■ Exercise instructions ■
The output should be all lines of the entries below in which the word "Designing" occurs.

(Beginning of Information shown)

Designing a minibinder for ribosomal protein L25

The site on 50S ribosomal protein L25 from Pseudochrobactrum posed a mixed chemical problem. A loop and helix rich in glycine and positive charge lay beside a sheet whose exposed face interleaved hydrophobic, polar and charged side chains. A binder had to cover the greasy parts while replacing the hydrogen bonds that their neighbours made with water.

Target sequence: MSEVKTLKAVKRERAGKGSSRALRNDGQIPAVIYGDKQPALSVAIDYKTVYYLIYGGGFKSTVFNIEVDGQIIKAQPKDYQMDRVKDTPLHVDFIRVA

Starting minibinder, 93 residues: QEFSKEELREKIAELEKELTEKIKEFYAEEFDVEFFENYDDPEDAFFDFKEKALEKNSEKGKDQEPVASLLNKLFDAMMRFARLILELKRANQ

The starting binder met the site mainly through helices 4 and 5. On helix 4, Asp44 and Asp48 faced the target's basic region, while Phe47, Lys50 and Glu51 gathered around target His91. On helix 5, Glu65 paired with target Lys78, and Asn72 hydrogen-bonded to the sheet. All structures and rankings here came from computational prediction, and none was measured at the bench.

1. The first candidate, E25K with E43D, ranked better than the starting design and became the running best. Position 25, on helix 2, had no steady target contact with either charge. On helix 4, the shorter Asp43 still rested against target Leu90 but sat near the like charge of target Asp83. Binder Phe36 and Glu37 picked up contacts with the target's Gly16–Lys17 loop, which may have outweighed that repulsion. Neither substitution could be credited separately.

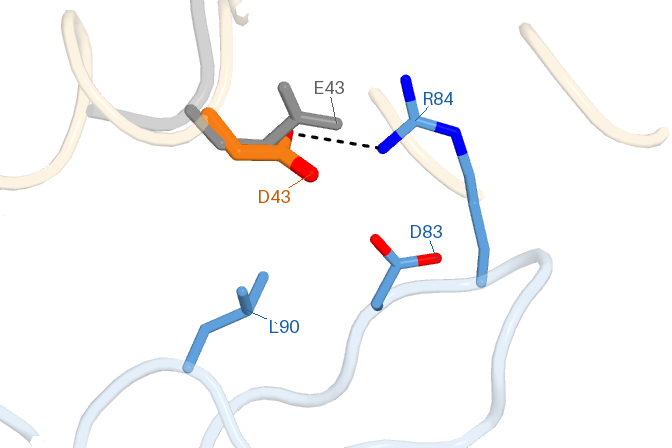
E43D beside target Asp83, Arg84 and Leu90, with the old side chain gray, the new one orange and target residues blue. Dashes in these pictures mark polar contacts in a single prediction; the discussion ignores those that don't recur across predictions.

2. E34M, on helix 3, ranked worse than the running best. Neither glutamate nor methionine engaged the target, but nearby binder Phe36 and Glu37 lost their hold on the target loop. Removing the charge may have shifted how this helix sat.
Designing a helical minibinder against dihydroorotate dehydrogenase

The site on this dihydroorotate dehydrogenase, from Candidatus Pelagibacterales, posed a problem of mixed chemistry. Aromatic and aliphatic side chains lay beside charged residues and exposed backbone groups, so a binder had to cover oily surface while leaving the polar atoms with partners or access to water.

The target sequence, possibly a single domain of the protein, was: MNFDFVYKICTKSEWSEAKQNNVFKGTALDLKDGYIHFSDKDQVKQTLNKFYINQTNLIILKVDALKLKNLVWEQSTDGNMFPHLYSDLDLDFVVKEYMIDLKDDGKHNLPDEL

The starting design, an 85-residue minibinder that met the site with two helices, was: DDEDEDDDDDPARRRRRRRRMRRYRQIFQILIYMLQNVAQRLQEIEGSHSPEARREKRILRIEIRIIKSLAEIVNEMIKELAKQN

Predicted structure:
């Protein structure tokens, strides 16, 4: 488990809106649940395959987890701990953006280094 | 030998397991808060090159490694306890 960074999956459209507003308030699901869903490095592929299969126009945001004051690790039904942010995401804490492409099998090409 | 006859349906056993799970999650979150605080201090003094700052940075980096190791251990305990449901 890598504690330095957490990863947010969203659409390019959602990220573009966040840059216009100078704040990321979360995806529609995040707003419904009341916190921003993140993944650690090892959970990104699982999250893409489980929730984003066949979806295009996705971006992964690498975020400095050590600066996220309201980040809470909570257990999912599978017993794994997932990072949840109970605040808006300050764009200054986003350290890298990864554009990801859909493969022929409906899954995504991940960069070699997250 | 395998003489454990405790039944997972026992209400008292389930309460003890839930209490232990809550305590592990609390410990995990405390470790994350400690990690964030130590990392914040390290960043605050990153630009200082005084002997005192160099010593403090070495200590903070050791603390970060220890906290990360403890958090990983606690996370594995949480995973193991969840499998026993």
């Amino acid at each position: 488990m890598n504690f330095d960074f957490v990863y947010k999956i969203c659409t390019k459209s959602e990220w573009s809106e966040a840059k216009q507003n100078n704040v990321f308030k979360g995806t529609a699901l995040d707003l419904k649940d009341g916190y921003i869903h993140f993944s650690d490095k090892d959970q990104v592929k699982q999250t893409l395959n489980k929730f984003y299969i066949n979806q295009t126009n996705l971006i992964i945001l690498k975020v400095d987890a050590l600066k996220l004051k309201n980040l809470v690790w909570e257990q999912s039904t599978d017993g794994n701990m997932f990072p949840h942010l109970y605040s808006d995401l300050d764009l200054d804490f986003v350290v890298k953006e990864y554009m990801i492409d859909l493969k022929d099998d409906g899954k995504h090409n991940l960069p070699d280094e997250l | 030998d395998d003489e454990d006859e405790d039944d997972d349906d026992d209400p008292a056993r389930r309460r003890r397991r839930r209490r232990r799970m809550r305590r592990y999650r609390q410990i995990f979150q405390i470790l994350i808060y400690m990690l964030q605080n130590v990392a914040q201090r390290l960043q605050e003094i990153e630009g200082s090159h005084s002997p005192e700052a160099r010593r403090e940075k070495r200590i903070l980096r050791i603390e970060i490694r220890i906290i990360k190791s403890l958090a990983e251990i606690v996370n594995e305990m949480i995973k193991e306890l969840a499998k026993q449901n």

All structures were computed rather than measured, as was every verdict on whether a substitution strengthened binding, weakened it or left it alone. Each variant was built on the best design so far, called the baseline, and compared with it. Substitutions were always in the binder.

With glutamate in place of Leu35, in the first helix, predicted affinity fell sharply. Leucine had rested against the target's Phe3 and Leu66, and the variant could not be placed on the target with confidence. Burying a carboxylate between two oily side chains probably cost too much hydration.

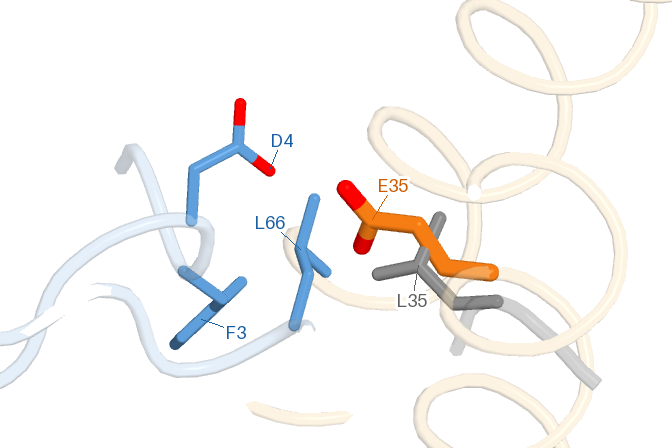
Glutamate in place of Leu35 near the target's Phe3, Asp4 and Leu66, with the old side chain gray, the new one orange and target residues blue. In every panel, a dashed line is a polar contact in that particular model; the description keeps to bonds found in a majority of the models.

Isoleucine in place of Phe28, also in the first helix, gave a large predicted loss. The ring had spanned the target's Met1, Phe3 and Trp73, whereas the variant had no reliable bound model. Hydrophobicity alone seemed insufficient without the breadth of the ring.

(End of Information shown)

■ Output for this exercise ■
Designing a minibinder for ribosomal protein L25
Designing a helical minibinder against dihydroorotate dehydrogenase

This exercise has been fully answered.